Kick ’em when they are down, the only way to survive?

Last night, I experienced a major, MAJOR blow.

While I was experiencing a very emotional time in my life and was already hurting and upset about events previously that night , I reached out to someone that “claimed” they cared about me.   I explained my situation, but the response I got, was so far beyond belief of what I could have ever expected to roll out of the mouth of someone who “cared” about me.

I sat at first in disbelief and shock, then in horror as they told me that no one wants to hear my sob story anymore, to go get a job at McDonalds, and that I needed to go to rehab because of the medications I take for my bipolar.

I couldn’t have been more appalled and upset at what happened earlier in the night, but then to have THAT said to me while I was at an extreme low….. It just goes to show, again, the ignorance of the public when it comes to mental illness.

GO TO REHAB AND GET OFF ALL MY MEDS???!

Thinking about it later, and examining it more clearly, let’s think about what they said and how little sense it makes, yet, in that moment, when I was so upset and vulnerable, I couldn’t stop and pull apart those words to think about it rationally. I was devestated because those words hurt so badly because they were thrown at me with such an angry and violent tone, my reaction was just to break down further. But rationally,

  1. Being on social security disability from my paralegal job for my bipolar crash is NOT a sob story. Trust me, I would much rather work than deal with the ups and downs and hellish like roller coaster that having bipolar can bring.
  2. Go work at McDonalds?  So, because I’m on disability from my paralegal job, that means that the only thing I’m capable of is working at McDonalds, even though I worked for many years as a paralegal just fine.
  3. Go to rehab. Well, if a doctor is prescribing me medication to help me with an existing condition that was previously managed with daily medication, then I don’t think I need to go to rehab to get off ANY medication because I am SUPPOSED to be on that medication. I’m not taking illegal drugs.

Now, I have felt really bad a lot of times in my life, but last night, THAT TOOK THE CAKE!!! And coming from someone who says they care about me and want to help me…. I have never felt worse in my life. Mental Health Hero??? I absolutely feel like a mental health ZERO right now. If I can’t even educate those around me, how can I educate the rest of the public???
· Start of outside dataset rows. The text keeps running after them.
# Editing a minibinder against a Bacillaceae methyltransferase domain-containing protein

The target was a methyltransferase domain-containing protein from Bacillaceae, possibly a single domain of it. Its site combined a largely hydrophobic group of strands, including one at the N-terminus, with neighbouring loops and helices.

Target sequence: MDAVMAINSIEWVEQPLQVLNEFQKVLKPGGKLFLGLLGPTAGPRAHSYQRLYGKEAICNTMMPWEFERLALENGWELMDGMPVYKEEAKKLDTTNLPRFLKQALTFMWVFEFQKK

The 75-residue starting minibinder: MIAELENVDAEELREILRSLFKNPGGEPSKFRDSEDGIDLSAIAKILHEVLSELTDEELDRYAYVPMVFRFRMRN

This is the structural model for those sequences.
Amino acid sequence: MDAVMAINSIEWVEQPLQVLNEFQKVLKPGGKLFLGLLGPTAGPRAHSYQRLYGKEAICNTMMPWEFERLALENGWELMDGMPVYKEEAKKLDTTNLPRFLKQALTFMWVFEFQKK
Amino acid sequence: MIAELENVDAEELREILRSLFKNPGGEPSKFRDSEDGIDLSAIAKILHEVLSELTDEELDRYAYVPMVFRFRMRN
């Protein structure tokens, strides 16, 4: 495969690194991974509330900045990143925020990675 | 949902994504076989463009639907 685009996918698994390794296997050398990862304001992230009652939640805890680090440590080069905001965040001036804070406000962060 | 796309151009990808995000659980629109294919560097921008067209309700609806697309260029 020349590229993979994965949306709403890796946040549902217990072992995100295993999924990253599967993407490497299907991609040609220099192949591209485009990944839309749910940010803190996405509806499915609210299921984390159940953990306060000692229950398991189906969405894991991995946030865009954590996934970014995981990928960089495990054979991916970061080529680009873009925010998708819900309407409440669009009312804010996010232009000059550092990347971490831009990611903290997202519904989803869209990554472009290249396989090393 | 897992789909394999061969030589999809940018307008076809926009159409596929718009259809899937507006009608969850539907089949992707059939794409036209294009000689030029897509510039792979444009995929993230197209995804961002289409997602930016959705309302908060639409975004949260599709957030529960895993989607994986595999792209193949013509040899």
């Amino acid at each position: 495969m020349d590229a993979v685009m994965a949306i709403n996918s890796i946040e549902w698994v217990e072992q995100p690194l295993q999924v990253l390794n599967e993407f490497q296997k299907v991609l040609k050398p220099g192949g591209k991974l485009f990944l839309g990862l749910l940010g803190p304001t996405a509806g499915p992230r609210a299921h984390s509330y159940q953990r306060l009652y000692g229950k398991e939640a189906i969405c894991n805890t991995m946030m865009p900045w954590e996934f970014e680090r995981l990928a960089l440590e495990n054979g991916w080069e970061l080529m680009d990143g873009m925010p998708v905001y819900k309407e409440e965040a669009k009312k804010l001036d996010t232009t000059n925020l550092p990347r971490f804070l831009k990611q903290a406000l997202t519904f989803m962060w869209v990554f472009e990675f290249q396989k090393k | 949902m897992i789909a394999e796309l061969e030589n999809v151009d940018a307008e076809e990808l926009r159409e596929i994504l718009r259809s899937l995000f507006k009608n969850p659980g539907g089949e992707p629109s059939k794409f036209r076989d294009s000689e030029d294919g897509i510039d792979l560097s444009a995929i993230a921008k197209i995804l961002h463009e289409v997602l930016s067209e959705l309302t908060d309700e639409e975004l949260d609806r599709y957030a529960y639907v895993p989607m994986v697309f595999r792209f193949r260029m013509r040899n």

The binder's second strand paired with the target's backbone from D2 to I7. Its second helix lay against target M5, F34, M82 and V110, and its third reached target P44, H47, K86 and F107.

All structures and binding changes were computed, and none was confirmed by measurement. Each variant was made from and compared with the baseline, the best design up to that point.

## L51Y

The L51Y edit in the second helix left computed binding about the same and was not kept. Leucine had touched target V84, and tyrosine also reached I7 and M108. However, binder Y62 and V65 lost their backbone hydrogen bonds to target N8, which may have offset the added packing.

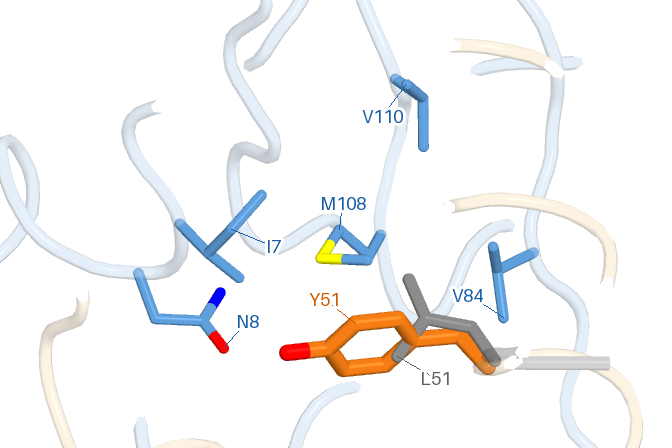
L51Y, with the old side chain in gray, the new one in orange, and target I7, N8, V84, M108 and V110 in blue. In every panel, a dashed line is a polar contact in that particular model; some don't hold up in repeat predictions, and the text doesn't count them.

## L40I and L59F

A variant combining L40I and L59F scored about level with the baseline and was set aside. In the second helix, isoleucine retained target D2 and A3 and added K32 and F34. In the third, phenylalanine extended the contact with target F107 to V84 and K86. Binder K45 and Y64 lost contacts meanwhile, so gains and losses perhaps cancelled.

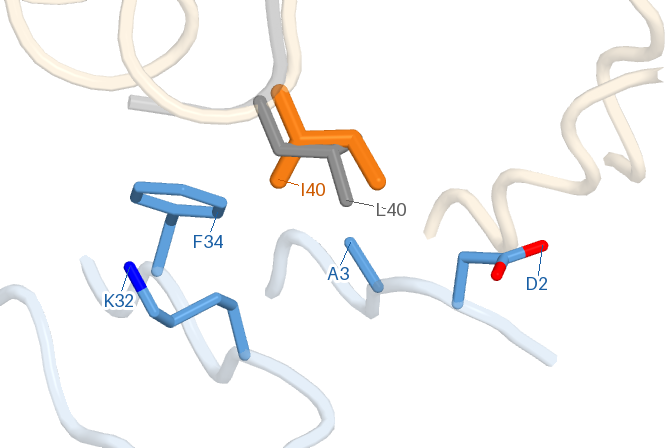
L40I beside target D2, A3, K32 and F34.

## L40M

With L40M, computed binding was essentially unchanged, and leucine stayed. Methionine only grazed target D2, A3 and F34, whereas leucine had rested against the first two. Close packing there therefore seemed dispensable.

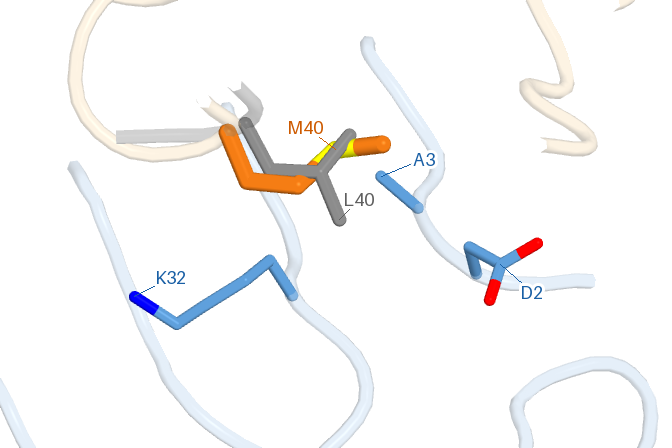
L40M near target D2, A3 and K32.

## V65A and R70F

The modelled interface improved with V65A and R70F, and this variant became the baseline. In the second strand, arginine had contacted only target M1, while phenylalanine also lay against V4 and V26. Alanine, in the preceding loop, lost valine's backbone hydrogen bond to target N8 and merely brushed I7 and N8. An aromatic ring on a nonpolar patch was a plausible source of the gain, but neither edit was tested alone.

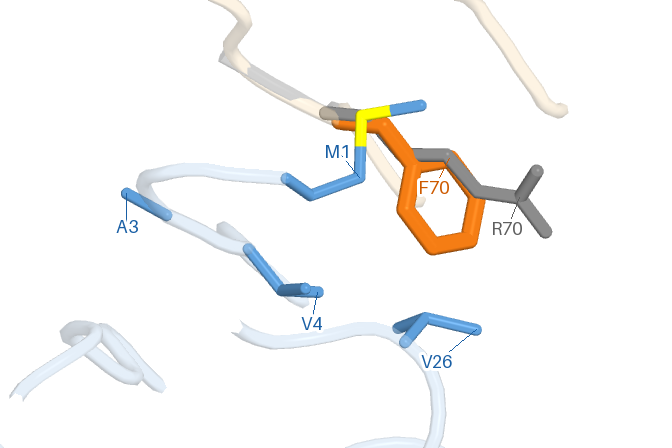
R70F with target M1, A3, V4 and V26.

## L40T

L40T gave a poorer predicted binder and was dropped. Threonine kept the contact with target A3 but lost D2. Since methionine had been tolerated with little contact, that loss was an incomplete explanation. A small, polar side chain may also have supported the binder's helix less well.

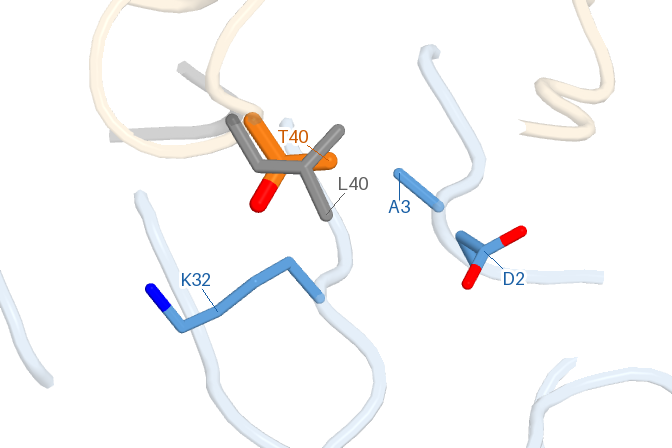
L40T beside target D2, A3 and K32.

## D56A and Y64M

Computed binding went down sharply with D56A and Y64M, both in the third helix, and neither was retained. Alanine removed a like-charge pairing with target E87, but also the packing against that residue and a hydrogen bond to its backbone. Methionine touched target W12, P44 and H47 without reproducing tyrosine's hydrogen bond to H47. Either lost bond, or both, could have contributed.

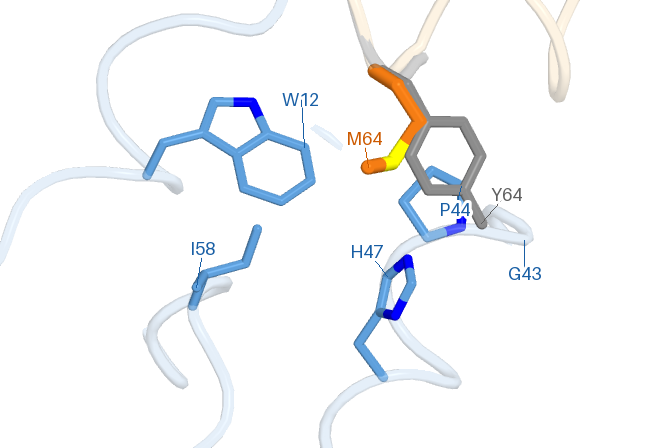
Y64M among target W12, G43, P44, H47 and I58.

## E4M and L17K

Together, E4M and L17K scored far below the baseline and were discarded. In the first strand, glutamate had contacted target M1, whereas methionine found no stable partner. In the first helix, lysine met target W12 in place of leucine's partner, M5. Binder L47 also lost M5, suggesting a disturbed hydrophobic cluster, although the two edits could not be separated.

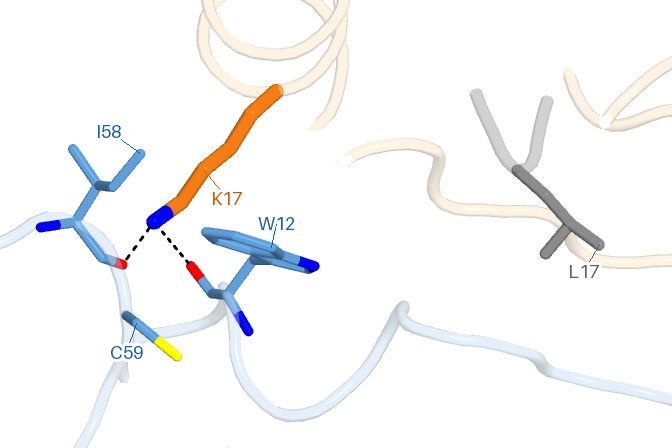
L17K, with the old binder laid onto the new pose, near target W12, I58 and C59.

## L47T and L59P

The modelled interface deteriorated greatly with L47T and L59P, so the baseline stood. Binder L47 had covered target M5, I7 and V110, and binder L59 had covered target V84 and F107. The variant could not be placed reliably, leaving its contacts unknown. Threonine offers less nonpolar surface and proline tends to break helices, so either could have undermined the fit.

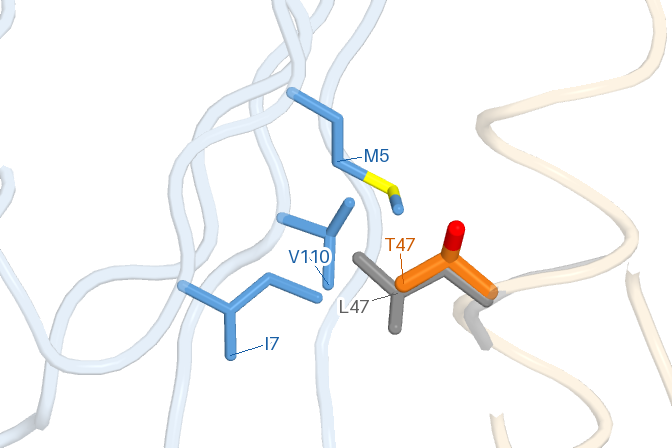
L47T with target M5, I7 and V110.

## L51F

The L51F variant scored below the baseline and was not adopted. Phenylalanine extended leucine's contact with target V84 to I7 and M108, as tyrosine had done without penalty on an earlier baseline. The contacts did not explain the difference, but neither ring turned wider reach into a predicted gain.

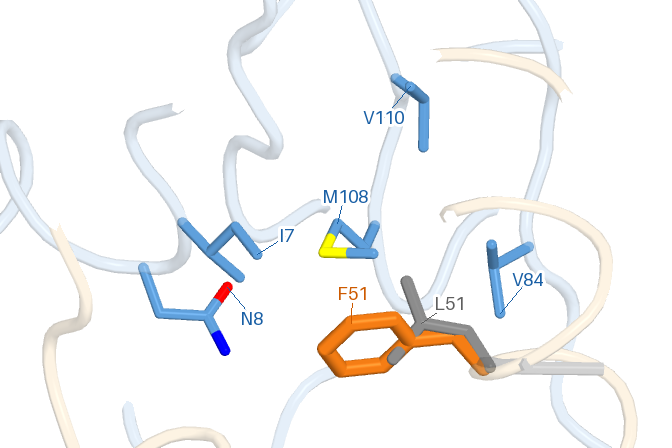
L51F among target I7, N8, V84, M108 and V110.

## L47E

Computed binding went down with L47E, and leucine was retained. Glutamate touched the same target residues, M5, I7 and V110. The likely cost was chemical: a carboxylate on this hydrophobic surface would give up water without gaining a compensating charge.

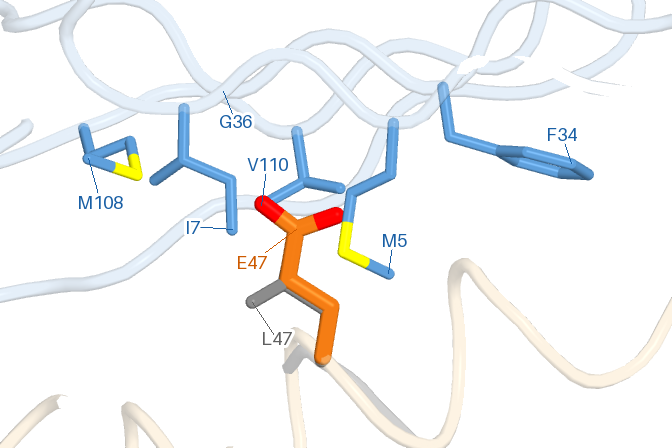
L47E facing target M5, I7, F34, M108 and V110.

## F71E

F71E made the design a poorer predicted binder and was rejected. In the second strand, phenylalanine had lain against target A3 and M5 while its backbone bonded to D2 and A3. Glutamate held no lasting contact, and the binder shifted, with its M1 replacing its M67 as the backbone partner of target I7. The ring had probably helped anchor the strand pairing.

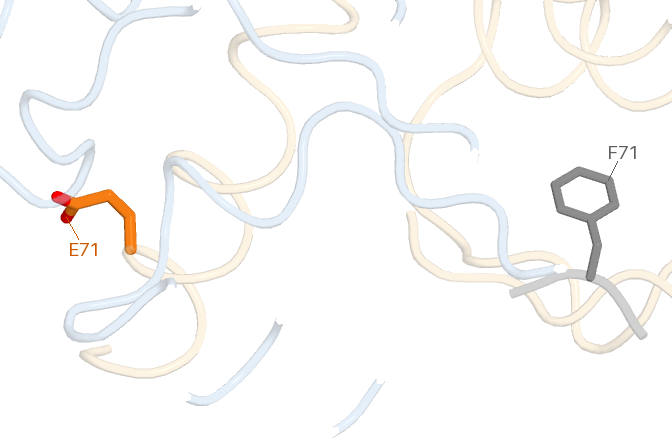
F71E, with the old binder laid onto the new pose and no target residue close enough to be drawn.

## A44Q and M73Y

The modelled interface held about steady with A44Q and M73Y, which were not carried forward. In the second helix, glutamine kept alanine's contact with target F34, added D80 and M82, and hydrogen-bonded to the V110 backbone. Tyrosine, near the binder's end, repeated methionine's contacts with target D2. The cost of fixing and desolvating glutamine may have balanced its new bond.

That was just downright cruel. And to kick someone when they are already at their lowest? WHO DOES THAT!!!!! Do people have no compassion or consideration anymore? I NEVER would say ANYTHING like that to ANYONE! Friend OR stranger!!

Has the world really become so cold? I want to believe that there are others like me out there, who have bigger hearts than their body can hold and have compassion and empathy, but everyday, it never fails, I am shown that people like me don’t exist anymore. Now, does that mean that the only way I am going to make it in this world is to become like that? Because I could never do that. And so, if I don’t, what happens?

Do I spend my life alone because I won’t conform to the cold, selfish, self-serving, emotionless mold that is taking over?